[DATA SUPPLIED Boundary: Start]

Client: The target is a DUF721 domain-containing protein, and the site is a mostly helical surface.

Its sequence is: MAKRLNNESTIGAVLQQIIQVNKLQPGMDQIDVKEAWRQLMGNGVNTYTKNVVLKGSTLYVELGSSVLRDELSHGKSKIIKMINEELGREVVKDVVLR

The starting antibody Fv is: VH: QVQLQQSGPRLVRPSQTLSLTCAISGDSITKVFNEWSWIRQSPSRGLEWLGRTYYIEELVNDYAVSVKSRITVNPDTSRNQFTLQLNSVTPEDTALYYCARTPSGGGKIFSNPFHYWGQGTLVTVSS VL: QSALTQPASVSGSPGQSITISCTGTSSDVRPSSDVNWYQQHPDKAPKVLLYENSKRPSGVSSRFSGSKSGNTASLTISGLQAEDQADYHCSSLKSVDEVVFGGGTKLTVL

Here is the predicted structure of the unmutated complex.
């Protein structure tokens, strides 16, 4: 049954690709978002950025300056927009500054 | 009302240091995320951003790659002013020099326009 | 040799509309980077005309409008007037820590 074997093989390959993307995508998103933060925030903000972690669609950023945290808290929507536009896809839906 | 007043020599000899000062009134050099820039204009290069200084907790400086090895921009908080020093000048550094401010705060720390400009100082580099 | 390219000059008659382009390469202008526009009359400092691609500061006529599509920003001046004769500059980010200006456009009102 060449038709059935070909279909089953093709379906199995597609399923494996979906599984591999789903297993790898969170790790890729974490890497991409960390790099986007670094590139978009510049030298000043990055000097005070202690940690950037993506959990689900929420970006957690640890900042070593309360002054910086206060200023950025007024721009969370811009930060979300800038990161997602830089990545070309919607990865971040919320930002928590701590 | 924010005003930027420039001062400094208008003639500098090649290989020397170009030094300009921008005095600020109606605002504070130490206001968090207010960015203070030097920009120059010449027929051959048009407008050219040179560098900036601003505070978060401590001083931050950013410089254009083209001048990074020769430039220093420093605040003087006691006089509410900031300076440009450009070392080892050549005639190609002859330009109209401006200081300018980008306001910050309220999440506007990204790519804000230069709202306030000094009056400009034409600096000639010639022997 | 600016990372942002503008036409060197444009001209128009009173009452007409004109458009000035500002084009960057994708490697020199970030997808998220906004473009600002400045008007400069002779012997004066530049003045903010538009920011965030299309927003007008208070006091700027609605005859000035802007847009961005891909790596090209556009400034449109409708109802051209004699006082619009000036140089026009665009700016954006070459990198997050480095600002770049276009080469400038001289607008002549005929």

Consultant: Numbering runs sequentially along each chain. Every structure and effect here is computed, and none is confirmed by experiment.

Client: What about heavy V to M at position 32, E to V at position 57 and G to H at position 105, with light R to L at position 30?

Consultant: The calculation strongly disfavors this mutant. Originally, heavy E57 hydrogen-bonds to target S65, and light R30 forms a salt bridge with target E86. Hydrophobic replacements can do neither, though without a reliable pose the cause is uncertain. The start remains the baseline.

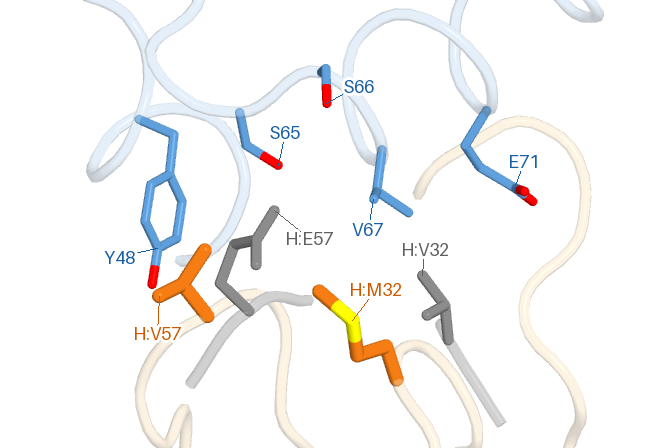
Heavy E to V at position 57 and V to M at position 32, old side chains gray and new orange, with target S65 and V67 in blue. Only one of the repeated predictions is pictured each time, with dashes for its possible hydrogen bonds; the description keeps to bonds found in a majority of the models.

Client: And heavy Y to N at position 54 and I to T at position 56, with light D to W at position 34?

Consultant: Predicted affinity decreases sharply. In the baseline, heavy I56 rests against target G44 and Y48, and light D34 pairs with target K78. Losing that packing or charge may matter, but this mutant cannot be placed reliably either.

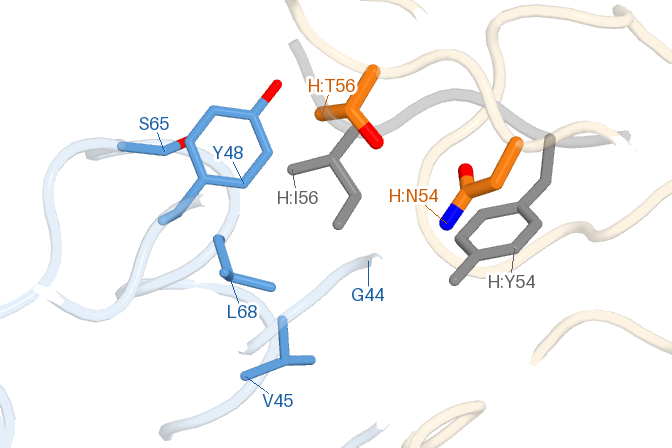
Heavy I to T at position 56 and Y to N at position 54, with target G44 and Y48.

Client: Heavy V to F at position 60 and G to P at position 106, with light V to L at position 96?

[DATA SUPPLIED Boundary: End]

PROBLEM
What is needed is an exact copy of all the data, with no images in it.

EXPECTED OUTPUT
Client: The target is a DUF721 domain-containing protein, and the site is a mostly helical surface.

Its sequence is: MAKRLNNESTIGAVLQQIIQVNKLQPGMDQIDVKEAWRQLMGNGVNTYTKNVVLKGSTLYVELGSSVLRDELSHGKSKIIKMINEELGREVVKDVVLR

The starting antibody Fv is: VH: QVQLQQSGPRLVRPSQTLSLTCAISGDSITKVFNEWSWIRQSPSRGLEWLGRTYYIEELVNDYAVSVKSRITVNPDTSRNQFTLQLNSVTPEDTALYYCARTPSGGGKIFSNPFHYWGQGTLVTVSS VL: QSALTQPASVSGSPGQSITISCTGTSSDVRPSSDVNWYQQHPDKAPKVLLYENSKRPSGVSSRFSGSKSGNTASLTISGLQAEDQADYHCSSLKSVDEVVFGGGTKLTVL

Here is the predicted structure of the unmutated complex.
């Protein structure tokens, strides 16, 4: 049954690709978002950025300056927009500054 | 009302240091995320951003790659002013020099326009 | 040799509309980077005309409008007037820590 074997093989390959993307995508998103933060925030903000972690669609950023945290808290929507536009896809839906 | 007043020599000899000062009134050099820039204009290069200084907790400086090895921009908080020093000048550094401010705060720390400009100082580099 | 390219000059008659382009390469202008526009009359400092691609500061006529599509920003001046004769500059980010200006456009009102 060449038709059935070909279909089953093709379906199995597609399923494996979906599984591999789903297993790898969170790790890729974490890497991409960390790099986007670094590139978009510049030298000043990055000097005070202690940690950037993506959990689900929420970006957690640890900042070593309360002054910086206060200023950025007024721009969370811009930060979300800038990161997602830089990545070309919607990865971040919320930002928590701590 | 924010005003930027420039001062400094208008003639500098090649290989020397170009030094300009921008005095600020109606605002504070130490206001968090207010960015203070030097920009120059010449027929051959048009407008050219040179560098900036601003505070978060401590001083931050950013410089254009083209001048990074020769430039220093420093605040003087006691006089509410900031300076440009450009070392080892050549005639190609002859330009109209401006200081300018980008306001910050309220999440506007990204790519804000230069709202306030000094009056400009034409600096000639010639022997 | 600016990372942002503008036409060197444009001209128009009173009452007409004109458009000035500002084009960057994708490697020199970030997808998220906004473009600002400045008007400069002779012997004066530049003045903010538009920011965030299309927003007008208070006091700027609605005859000035802007847009961005891909790596090209556009400034449109409708109802051209004699006082619009000036140089026009665009700016954006070459990198997050480095600002770049276009080469400038001289607008002549005929």

Consultant: Numbering runs sequentially along each chain. Every structure and effect here is computed, and none is confirmed by experiment.

Client: What about heavy V to M at position 32, E to V at position 57 and G to H at position 105, with light R to L at position 30?

Consultant: The calculation strongly disfavors this mutant. Originally, heavy E57 hydrogen-bonds to target S65, and light R30 forms a salt bridge with target E86. Hydrophobic replacements can do neither, though without a reliable pose the cause is uncertain. The start remains the baseline.

Heavy E to V at position 57 and V to M at position 32, old side chains gray and new orange, with target S65 and V67 in blue. Only one of the repeated predictions is pictured each time, with dashes for its possible hydrogen bonds; the description keeps to bonds found in a majority of the models.

Client: And heavy Y to N at position 54 and I to T at position 56, with light D to W at position 34?

Consultant: Predicted affinity decreases sharply. In the baseline, heavy I56 rests against target G44 and Y48, and light D34 pairs with target K78. Losing that packing or charge may matter, but this mutant cannot be placed reliably either.

Heavy I to T at position 56 and Y to N at position 54, with target G44 and Y48.

Client: Heavy V to F at position 60 and G to P at position 106, with light V to L at position 96?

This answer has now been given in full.